[PROBLEM] Could you retype the lines below, starting at the line holding "## Tyr33Arg, Leu50Ile, Thr101Pro" and stopping at the line holding "## Val99Phe", inclusive? Copy them exactly and drop the images.

##### PROVIDED INFORMATION

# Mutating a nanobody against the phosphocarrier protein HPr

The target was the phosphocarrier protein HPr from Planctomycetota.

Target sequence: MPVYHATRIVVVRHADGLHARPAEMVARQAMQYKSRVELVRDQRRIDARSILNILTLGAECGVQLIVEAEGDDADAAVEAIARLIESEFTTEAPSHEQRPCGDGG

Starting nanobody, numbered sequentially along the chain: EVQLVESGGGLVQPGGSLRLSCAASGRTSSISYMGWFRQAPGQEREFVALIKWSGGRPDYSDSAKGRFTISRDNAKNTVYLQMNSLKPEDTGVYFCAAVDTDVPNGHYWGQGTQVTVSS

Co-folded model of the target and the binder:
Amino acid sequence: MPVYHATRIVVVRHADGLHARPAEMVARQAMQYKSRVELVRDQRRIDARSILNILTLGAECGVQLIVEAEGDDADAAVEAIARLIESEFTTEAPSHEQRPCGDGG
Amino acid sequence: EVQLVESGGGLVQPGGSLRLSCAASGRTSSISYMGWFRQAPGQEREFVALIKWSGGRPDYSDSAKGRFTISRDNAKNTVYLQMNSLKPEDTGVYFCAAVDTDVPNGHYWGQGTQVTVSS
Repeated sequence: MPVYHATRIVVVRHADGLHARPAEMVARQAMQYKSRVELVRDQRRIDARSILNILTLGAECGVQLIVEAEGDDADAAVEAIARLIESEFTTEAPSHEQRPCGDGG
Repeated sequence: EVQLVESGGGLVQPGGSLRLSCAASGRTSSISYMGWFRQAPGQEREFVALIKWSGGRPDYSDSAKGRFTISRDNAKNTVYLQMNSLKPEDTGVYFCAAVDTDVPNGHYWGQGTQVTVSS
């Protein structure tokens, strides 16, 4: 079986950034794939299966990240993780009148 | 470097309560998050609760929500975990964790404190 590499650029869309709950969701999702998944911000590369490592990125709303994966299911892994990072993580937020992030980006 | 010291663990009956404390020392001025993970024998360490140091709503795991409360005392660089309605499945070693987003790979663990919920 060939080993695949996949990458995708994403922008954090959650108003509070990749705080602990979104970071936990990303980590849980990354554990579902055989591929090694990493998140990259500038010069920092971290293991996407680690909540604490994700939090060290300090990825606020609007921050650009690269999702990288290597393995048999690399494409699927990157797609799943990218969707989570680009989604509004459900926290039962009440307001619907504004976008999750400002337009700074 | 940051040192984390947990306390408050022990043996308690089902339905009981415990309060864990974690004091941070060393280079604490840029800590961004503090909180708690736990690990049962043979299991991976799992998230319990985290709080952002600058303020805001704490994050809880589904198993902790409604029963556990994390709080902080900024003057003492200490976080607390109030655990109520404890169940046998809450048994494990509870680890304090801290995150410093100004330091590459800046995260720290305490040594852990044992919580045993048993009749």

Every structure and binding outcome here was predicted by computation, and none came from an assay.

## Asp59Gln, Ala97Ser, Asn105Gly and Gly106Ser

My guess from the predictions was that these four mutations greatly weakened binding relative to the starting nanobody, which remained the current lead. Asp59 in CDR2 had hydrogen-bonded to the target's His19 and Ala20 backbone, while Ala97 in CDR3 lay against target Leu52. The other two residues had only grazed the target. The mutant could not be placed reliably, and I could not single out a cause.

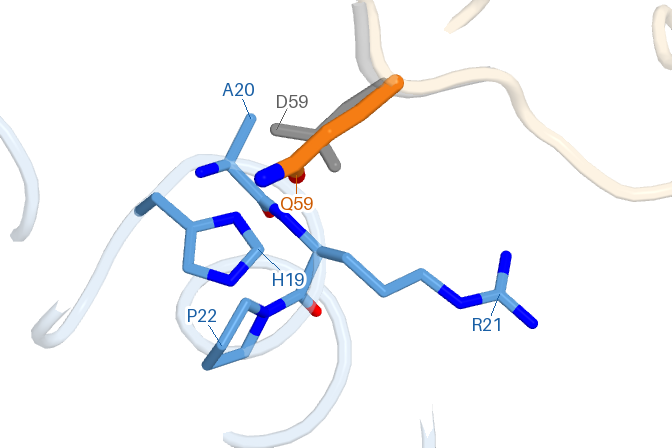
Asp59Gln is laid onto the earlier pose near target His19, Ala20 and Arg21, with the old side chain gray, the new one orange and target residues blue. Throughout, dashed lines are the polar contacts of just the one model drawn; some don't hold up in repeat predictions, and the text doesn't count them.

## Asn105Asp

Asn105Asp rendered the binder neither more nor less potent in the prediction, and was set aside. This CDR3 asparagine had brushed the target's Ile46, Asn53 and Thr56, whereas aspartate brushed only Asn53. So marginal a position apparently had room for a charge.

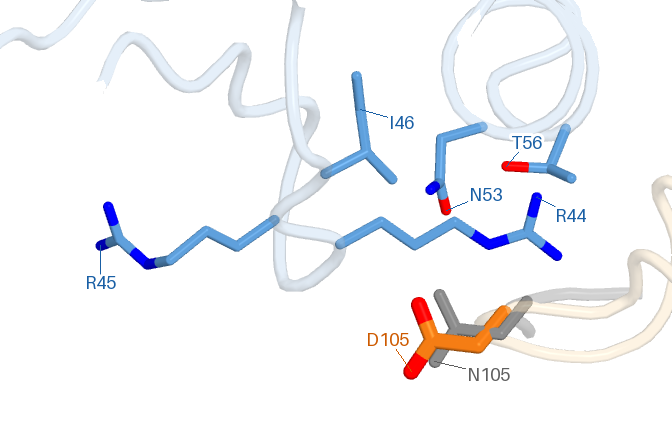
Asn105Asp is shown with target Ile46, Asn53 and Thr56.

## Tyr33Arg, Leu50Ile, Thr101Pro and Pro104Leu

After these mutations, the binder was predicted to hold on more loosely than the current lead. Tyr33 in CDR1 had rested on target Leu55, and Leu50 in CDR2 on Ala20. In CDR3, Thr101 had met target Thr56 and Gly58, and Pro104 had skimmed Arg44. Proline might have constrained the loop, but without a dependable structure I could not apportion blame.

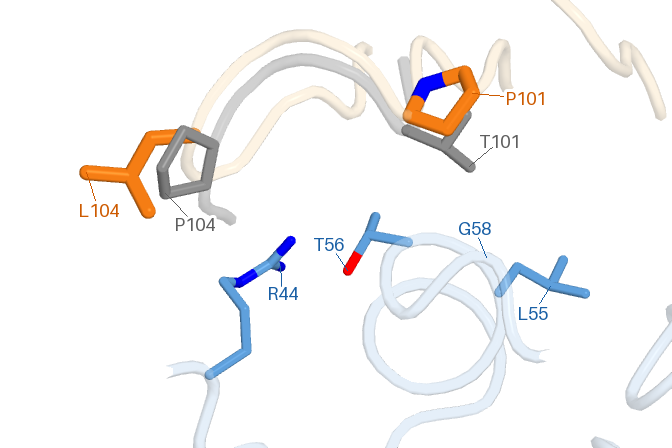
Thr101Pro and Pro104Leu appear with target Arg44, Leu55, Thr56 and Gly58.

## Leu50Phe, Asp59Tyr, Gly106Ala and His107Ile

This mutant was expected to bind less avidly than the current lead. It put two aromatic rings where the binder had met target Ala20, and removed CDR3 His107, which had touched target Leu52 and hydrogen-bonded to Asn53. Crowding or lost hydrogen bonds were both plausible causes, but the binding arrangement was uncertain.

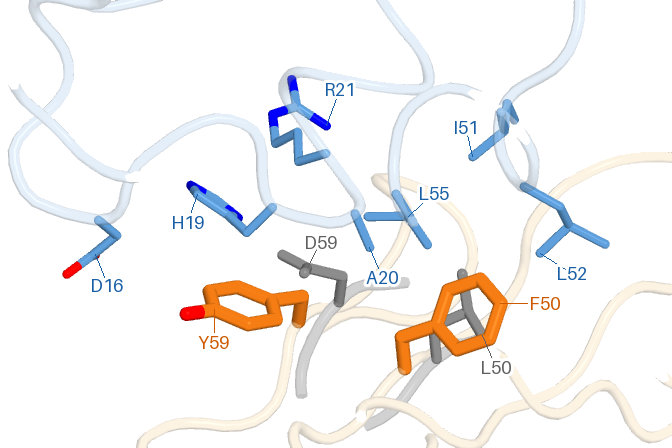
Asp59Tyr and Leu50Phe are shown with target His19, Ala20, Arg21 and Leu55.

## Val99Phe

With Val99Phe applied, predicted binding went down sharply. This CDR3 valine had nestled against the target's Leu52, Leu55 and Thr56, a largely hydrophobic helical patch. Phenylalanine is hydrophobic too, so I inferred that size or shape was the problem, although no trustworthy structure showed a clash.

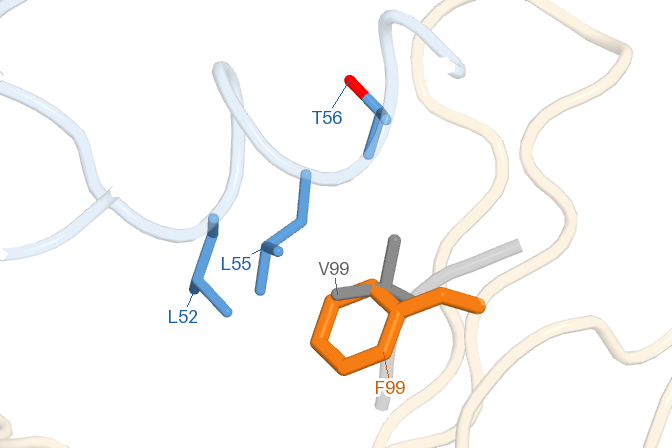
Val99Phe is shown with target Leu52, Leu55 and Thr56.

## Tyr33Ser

##########
##### PROVIDED INFORMATION

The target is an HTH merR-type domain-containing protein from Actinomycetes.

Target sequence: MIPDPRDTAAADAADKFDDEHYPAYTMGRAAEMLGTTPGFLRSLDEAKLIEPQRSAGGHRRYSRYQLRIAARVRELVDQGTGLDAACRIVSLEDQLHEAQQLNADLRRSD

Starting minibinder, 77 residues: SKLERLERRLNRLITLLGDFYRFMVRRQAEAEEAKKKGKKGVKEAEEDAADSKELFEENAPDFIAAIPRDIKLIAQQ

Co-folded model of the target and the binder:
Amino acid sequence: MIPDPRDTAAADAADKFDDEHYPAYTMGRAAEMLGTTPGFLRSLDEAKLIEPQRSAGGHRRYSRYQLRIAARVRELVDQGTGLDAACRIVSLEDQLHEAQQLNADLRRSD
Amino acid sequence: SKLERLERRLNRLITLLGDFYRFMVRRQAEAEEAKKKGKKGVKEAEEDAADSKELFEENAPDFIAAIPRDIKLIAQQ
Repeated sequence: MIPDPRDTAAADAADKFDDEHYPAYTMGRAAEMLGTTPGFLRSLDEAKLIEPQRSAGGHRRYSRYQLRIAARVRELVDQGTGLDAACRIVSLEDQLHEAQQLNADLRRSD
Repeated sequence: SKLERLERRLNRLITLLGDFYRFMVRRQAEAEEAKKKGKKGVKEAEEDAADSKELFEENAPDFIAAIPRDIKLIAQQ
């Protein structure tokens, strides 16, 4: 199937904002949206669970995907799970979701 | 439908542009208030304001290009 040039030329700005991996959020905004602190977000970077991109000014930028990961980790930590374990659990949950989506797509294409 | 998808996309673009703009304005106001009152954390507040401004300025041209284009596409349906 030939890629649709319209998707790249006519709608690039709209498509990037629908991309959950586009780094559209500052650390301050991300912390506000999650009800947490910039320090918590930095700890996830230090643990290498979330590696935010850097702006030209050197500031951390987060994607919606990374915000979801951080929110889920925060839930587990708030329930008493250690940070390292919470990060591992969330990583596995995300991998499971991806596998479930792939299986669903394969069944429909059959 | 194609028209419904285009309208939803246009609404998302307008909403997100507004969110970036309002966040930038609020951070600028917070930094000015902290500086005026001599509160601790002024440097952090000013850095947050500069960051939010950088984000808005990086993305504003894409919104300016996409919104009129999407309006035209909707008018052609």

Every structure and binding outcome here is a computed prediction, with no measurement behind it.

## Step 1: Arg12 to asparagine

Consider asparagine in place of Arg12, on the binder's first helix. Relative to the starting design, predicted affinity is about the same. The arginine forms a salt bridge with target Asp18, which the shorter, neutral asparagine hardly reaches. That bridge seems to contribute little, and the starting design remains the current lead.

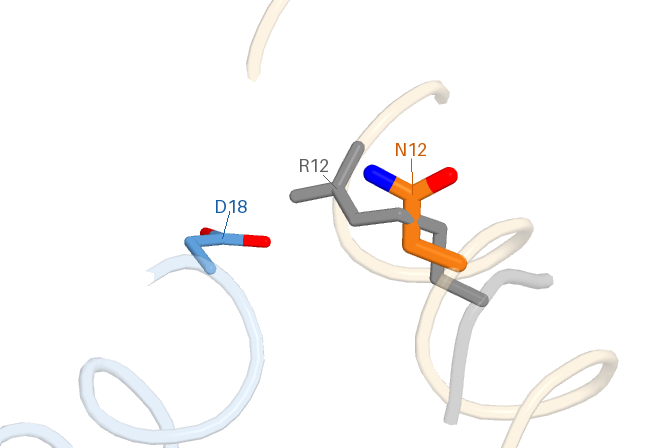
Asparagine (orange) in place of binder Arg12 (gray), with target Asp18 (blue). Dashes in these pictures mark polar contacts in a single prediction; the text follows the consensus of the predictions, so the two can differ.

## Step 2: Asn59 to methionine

##########
##### PROVIDED INFORMATION

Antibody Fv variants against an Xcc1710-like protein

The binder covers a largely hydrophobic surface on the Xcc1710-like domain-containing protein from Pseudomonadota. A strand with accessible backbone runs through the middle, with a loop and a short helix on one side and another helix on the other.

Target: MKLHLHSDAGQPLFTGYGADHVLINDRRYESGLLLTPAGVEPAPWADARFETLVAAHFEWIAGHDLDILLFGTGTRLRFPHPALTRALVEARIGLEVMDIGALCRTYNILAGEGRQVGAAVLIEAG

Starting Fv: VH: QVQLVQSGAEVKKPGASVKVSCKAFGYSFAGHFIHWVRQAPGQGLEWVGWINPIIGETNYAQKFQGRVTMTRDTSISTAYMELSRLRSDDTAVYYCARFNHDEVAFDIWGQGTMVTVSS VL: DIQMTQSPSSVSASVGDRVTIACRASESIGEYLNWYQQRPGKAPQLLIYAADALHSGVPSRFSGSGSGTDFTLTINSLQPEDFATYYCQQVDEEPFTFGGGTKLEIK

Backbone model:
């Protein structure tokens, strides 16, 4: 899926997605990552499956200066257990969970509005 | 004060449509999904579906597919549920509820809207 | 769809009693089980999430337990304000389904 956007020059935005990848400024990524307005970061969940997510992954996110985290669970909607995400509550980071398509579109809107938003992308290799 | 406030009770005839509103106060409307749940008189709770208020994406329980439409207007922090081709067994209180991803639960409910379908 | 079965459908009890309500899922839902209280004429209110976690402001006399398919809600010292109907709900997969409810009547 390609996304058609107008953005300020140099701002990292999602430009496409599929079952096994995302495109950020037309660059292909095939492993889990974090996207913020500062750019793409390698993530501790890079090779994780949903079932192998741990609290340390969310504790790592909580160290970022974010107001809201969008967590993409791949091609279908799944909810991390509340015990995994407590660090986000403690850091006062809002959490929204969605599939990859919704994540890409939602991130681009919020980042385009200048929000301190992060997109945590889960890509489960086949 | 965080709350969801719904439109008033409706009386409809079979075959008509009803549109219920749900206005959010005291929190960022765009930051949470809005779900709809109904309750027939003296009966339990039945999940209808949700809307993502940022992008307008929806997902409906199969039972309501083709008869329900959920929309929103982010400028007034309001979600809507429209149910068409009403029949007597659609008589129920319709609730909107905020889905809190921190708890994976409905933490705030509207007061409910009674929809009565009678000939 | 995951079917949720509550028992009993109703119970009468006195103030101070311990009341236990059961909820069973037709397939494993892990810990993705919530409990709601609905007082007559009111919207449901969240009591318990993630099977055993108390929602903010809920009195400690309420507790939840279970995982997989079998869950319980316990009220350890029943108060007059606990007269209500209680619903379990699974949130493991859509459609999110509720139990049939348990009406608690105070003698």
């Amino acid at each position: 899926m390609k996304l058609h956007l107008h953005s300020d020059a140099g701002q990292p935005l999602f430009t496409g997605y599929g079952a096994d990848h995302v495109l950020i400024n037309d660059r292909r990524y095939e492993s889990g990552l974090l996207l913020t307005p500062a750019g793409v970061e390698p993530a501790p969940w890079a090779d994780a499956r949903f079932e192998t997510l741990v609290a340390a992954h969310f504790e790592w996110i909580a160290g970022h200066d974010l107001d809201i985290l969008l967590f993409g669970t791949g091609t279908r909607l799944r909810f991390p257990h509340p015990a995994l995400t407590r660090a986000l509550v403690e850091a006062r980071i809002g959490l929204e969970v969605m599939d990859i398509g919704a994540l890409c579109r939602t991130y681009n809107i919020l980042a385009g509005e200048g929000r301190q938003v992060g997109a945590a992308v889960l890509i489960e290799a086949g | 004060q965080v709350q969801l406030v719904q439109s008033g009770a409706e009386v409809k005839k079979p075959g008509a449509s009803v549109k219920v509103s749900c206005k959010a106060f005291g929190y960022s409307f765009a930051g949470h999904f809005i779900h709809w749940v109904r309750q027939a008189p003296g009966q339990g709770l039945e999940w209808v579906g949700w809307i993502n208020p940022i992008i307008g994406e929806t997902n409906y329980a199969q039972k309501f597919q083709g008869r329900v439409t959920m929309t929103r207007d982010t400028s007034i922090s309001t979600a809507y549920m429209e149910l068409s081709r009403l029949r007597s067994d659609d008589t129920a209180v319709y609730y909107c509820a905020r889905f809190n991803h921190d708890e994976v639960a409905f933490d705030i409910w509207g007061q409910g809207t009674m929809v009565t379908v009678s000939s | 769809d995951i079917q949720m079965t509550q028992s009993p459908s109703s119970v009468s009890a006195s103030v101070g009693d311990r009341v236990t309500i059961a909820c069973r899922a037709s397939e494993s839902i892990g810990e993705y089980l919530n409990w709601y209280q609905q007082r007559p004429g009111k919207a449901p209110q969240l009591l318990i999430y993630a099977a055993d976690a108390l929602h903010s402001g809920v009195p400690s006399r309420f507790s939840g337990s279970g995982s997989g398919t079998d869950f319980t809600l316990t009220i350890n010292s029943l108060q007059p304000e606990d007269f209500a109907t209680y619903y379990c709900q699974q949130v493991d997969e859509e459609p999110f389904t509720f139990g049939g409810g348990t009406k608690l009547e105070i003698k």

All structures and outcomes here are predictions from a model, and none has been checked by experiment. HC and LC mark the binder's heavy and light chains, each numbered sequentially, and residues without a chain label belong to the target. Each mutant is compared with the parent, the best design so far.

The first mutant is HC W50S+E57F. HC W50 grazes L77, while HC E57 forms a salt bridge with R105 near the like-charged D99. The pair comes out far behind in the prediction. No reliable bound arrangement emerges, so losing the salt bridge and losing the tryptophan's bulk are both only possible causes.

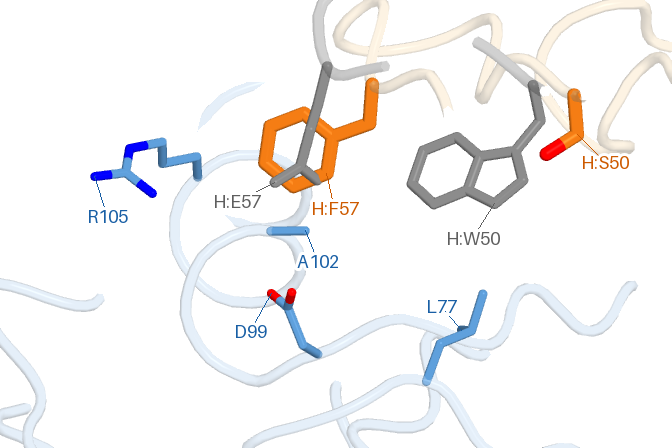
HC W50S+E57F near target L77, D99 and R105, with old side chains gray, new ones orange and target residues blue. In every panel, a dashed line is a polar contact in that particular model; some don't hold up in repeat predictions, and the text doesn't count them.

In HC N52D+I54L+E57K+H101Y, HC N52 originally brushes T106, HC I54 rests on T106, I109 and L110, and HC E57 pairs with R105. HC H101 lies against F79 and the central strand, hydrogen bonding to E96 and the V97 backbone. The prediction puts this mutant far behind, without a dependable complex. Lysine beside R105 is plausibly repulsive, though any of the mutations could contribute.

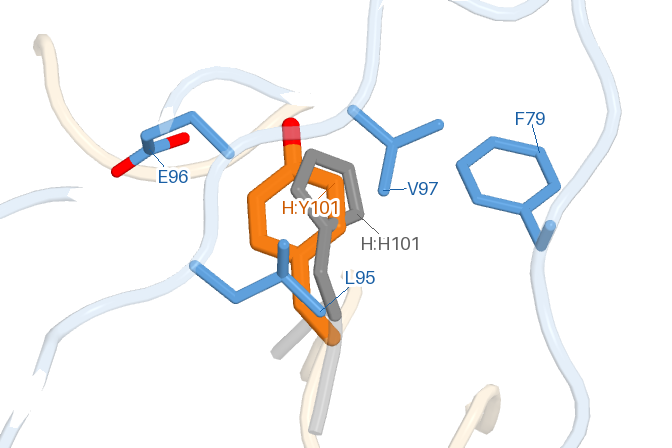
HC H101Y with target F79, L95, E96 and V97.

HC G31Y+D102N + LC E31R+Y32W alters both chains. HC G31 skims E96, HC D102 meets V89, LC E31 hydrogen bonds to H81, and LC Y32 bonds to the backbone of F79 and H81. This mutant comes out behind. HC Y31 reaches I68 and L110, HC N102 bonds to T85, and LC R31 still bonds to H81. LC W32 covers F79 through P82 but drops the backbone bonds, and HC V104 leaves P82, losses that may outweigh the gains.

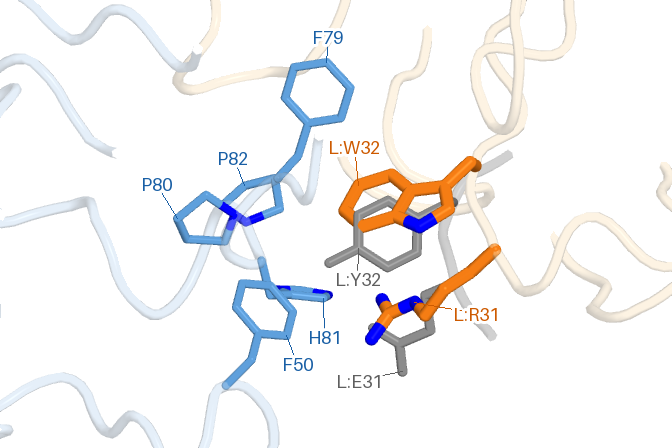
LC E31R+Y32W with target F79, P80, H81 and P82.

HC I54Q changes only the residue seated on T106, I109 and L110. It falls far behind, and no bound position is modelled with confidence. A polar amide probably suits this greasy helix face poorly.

##########

[REPLY]
## Tyr33Arg, Leu50Ile, Thr101Pro and Pro104Leu

After these mutations, the binder was predicted to hold on more loosely than the current lead. Tyr33 in CDR1 had rested on target Leu55, and Leu50 in CDR2 on Ala20. In CDR3, Thr101 had met target Thr56 and Gly58, and Pro104 had skimmed Arg44. Proline might have constrained the loop, but without a dependable structure I could not apportion blame.

Thr101Pro and Pro104Leu appear with target Arg44, Leu55, Thr56 and Gly58.

## Leu50Phe, Asp59Tyr, Gly106Ala and His107Ile

This mutant was expected to bind less avidly than the current lead. It put two aromatic rings where the binder had met target Ala20, and removed CDR3 His107, which had touched target Leu52 and hydrogen-bonded to Asn53. Crowding or lost hydrogen bonds were both plausible causes, but the binding arrangement was uncertain.

Asp59Tyr and Leu50Phe are shown with target His19, Ala20, Arg21 and Leu55.

## Val99Phe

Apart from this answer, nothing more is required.